After she won Olympic gold four years ago, Howell felt so much pressure that she took nearly two years off and almost quit. The 23-year-old from Huntsville, Ont., enters these Games as an underdog since she hasn’t stood atop many podiums since her Olympic debut in Sochi, but don’t count her out.
She’s the reigning Olympic champion in women’s ski cross — but she’s also yet to compete this season. Thompson, the 25-year-old from Whistler, B.C., ruptured her ACL and her MCL in October during a crash in training, but she’s hopeful she’ll be ready to go by race day in Pyeongchang, which is Feb. 23.
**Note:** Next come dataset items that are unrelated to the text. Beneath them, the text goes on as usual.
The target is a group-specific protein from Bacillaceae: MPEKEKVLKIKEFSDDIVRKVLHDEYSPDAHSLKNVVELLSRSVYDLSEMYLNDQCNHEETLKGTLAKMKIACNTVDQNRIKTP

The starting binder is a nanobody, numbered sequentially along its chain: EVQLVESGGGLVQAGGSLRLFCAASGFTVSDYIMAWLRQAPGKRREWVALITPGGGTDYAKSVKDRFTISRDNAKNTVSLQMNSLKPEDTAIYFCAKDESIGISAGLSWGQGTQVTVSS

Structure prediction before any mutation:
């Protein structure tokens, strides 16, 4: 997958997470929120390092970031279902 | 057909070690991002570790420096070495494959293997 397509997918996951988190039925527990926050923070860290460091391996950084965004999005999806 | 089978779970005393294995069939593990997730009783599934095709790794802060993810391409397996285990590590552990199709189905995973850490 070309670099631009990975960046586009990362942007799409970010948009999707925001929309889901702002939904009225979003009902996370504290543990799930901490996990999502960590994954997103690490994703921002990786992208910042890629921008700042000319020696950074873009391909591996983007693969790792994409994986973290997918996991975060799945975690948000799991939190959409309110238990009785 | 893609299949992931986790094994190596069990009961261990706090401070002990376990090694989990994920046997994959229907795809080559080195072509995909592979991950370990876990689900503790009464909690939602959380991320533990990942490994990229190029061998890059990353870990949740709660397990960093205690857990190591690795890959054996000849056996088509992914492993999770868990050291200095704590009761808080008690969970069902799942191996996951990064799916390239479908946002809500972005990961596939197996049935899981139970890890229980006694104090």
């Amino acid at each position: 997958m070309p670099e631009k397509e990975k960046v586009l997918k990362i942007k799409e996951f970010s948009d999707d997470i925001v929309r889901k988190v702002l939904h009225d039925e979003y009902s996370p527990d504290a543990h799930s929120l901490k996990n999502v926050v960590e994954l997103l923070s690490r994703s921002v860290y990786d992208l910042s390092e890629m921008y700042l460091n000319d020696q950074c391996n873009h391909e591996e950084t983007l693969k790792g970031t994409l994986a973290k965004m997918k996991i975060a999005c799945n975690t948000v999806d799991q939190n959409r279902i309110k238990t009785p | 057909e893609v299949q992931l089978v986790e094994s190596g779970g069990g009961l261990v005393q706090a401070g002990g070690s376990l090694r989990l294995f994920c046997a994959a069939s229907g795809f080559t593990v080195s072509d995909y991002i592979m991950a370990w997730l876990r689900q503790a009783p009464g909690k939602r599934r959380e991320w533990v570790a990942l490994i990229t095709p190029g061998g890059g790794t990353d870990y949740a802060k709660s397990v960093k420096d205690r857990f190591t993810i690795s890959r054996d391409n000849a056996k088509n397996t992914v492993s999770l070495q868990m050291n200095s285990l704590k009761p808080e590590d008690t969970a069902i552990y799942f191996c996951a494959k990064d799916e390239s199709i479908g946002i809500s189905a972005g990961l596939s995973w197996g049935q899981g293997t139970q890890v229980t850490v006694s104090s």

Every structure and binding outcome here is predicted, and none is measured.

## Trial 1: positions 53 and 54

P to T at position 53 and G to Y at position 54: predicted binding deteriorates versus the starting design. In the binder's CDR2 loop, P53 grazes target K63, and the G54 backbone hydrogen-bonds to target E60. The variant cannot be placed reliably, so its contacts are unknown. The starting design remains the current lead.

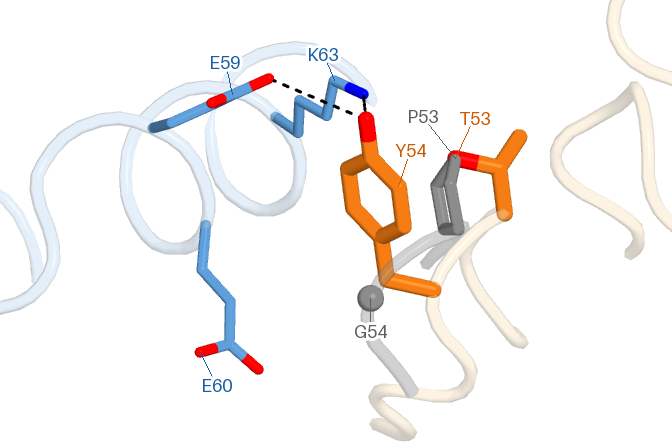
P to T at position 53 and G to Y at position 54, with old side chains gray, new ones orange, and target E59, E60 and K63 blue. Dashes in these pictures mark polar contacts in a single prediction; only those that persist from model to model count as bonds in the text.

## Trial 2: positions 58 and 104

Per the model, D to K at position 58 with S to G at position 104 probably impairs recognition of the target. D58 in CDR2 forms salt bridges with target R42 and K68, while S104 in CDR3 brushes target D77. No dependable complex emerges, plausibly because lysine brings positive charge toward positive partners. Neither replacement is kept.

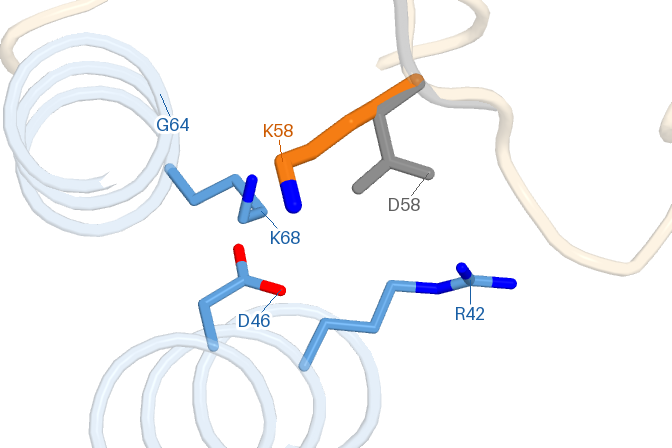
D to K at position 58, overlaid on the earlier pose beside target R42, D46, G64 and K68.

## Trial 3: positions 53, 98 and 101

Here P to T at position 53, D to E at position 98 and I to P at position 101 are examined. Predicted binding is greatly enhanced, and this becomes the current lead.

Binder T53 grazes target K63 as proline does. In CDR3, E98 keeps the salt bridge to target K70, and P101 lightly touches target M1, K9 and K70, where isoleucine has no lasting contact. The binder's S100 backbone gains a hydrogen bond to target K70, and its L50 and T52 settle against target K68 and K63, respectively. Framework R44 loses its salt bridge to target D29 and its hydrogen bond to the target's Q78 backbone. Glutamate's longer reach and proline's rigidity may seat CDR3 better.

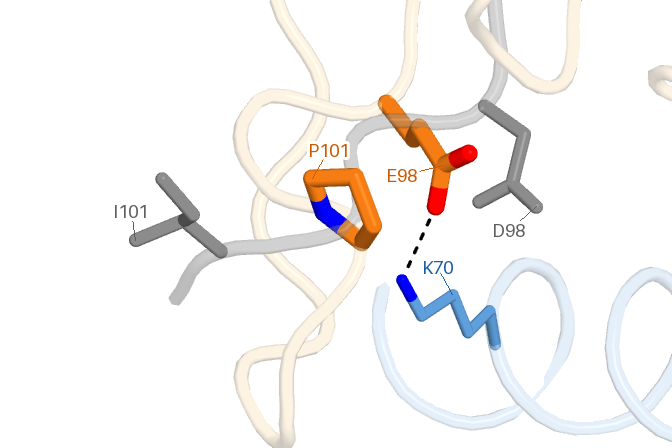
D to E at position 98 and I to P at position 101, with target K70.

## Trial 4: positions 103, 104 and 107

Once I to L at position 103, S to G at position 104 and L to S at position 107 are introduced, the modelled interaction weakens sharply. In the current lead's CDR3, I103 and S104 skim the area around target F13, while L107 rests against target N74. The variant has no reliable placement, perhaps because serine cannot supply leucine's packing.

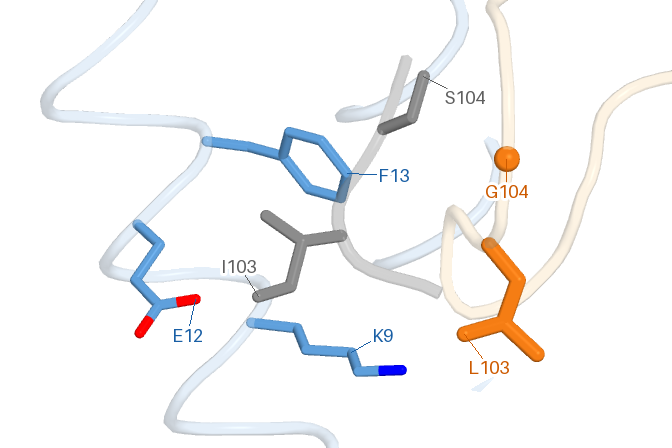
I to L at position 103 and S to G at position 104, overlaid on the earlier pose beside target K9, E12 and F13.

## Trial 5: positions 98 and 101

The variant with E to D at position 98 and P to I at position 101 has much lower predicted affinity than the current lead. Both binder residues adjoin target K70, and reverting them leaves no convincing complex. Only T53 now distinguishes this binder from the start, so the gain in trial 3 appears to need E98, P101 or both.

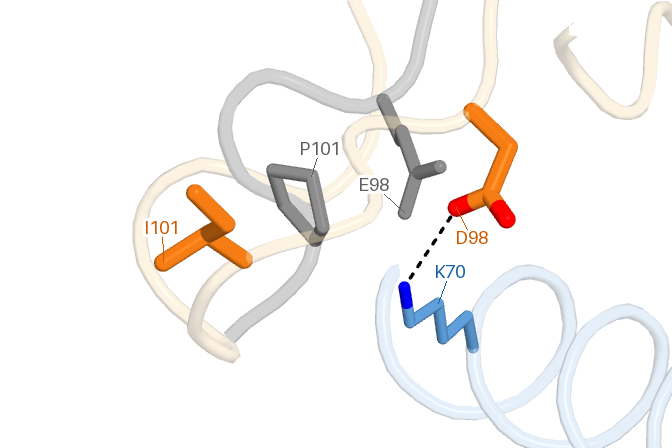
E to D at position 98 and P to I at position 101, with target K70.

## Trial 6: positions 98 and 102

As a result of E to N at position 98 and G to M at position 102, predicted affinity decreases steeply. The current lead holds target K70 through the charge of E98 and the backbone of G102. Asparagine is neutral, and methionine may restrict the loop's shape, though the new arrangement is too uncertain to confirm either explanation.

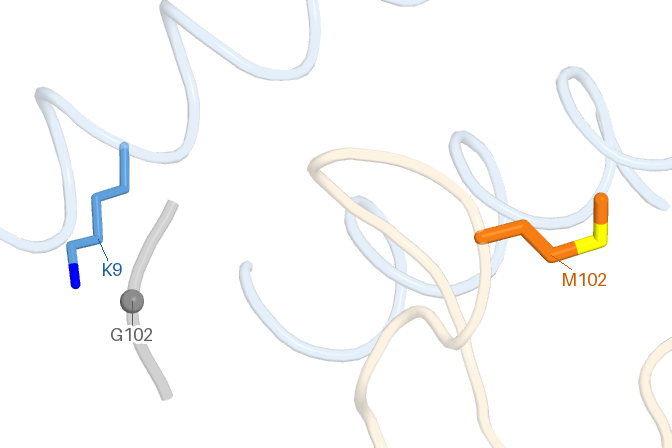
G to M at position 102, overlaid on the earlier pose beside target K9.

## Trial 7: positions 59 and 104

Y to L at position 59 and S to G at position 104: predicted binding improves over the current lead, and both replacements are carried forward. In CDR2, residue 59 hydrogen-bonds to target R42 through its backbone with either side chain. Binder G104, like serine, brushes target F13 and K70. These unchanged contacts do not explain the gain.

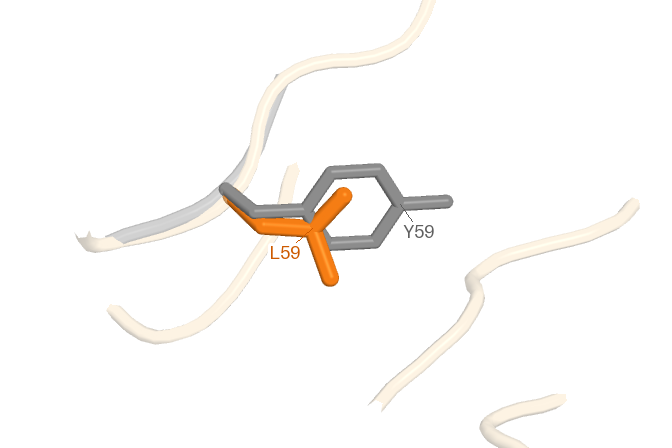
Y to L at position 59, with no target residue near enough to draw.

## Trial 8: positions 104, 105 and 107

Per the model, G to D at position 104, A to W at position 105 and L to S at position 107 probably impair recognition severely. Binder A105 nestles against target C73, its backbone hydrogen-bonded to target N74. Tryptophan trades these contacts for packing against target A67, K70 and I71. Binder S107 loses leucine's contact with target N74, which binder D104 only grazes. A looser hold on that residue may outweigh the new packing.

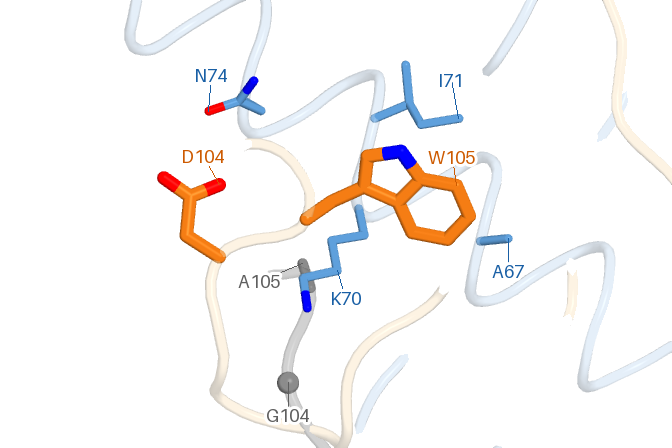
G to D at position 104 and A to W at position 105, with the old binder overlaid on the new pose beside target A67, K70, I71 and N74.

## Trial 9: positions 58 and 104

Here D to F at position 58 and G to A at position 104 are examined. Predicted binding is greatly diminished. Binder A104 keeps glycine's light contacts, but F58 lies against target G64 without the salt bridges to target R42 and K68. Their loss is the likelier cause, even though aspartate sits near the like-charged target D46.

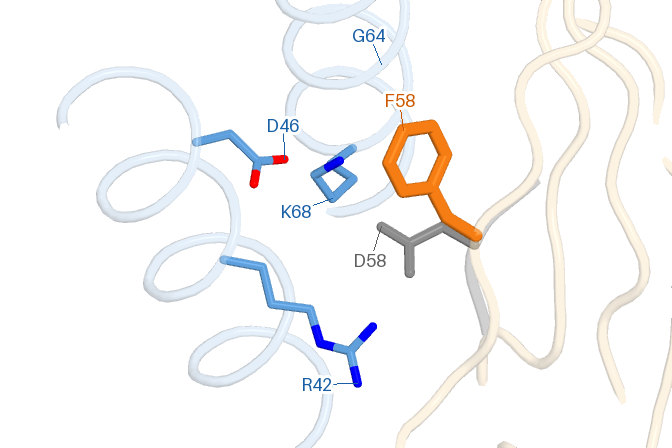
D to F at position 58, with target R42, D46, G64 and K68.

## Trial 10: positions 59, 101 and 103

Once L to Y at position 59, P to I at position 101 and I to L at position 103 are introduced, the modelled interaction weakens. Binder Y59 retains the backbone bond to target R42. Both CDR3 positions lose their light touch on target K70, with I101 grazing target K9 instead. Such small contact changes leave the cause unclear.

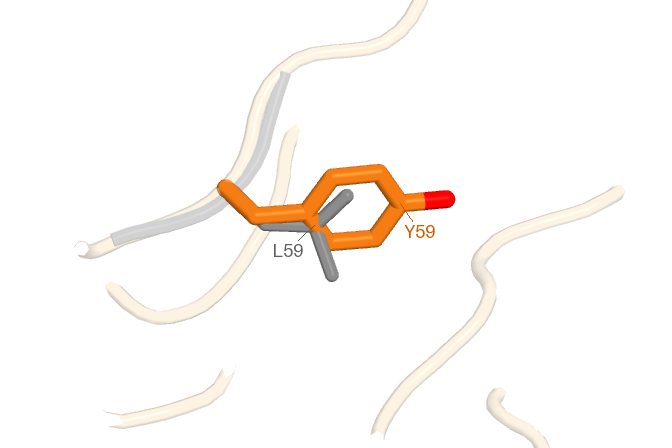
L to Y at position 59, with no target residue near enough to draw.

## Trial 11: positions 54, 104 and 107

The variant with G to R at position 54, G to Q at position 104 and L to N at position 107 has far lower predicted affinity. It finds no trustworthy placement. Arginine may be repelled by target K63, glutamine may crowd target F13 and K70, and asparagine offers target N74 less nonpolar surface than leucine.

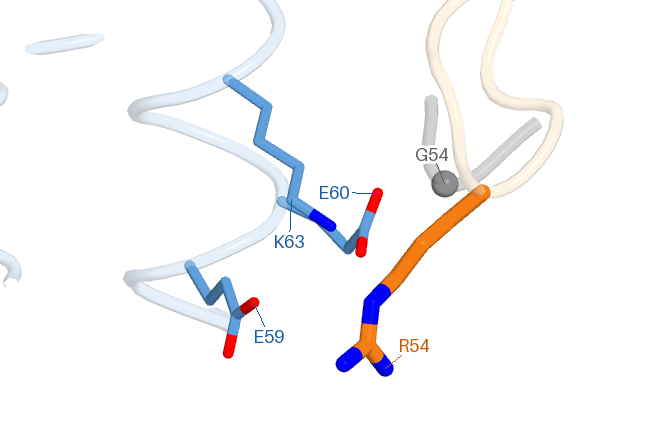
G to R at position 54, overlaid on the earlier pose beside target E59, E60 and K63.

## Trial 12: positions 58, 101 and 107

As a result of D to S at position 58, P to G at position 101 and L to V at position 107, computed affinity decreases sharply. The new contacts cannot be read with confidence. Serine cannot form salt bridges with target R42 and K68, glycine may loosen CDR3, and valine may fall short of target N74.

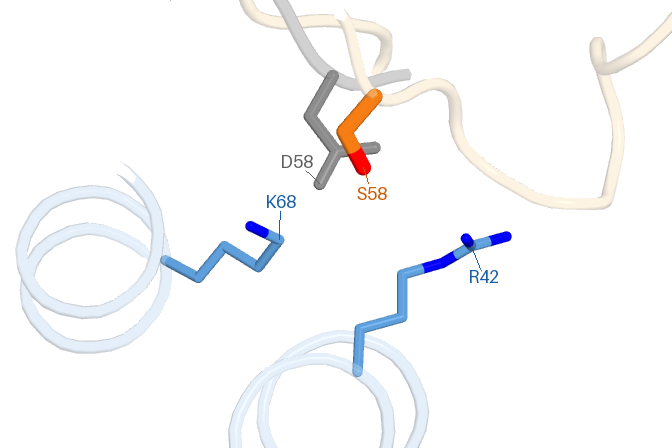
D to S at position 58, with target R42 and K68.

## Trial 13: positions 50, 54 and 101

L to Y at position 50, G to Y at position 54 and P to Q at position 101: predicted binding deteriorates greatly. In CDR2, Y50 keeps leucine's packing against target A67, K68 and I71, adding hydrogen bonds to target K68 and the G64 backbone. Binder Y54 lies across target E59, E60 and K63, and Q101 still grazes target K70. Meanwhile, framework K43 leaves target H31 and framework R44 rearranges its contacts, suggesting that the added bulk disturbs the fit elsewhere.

She won Olympic silver four years ago and Serwa, the 2016 X-Games champion, performs well in big events. Expect the 28-year-old from Kelowna, B.C., to contend for the podium yet again.
LONG-TRACK SPEED SKATING
She has taken home a medal in each of the last three world championships, and with the mass start making its debut on the Olympic program in long track speed skating, Blondin — the 2016 world champion — is one to watch. The Ottawa native is also fresh off her first World Cup victory of the season, at 3,000 metres.
The Dutch-born skater holds the world record at 5,000m, which he set in December. This will be Bloemen’s first Olympics competing as a Canadian after he made the switch ahead of the 2014-15 season, hopeful he’d get more opportunities to skate in the country his dad was born in.
A veteran on this Canadian team, Morrison is a four-time Olympic medallist. He suffered a stroke while mountain biking in 2016, but has since rebounded and returned to the international podium.
SHORT-TRACK SPEED SKATING
This will be the third Olympic Games for the 27-year-old from Roberval, Que., the owner of three Olympic silver medals. St-Gelais will compete in all three individual events, and she’s eyeing a gold medal to add to her collection.
The three-time Olympic gold medallist and 10-time world champion is the veteran on a Canadian short track speed skating team that’s stacked with medal hopefuls. After falling twice in Sochi (he still won 1,500m gold), he’s back for what’s likely to be his final Olympic appearance, at age 33.
The 23-year-old from Calgary was one of the most consistent sliders on the World Cup circuit this season, finishing third overall after winning three silver medals and one bronze. Vathje also won a bronze medal at the 2015 world championships.
A favourite four years ago as the reigning world champion in slopestyle, she was diagnosed with rheumatoid arthritis just months before the Sochi Winter Games and placed last in the final. Now with medication to control her symptoms, the 2016 X-Games champion is looking to stand on an Olympic podium for the first time.
Big air is making its Olympic debut and the 23-year-old Parrot is the man to beat, after winning his third straight X-Games Aspen title in January. Parrot was also the top qualifier in slopestyle at the Olympics four years ago, but went on to finish fifth.
The Regina-born snowboarder is looking to add to the Olympic bronze medal he won in slopestyle four years ago. McMorris, 24, made a comeback last season—he ruptured his spleen and broke his jaw, arm, pelvis and ribs in a back country accident. Then he won his first event back, and added bronze in slopestyle at the X-Games in Aspen earlier this year.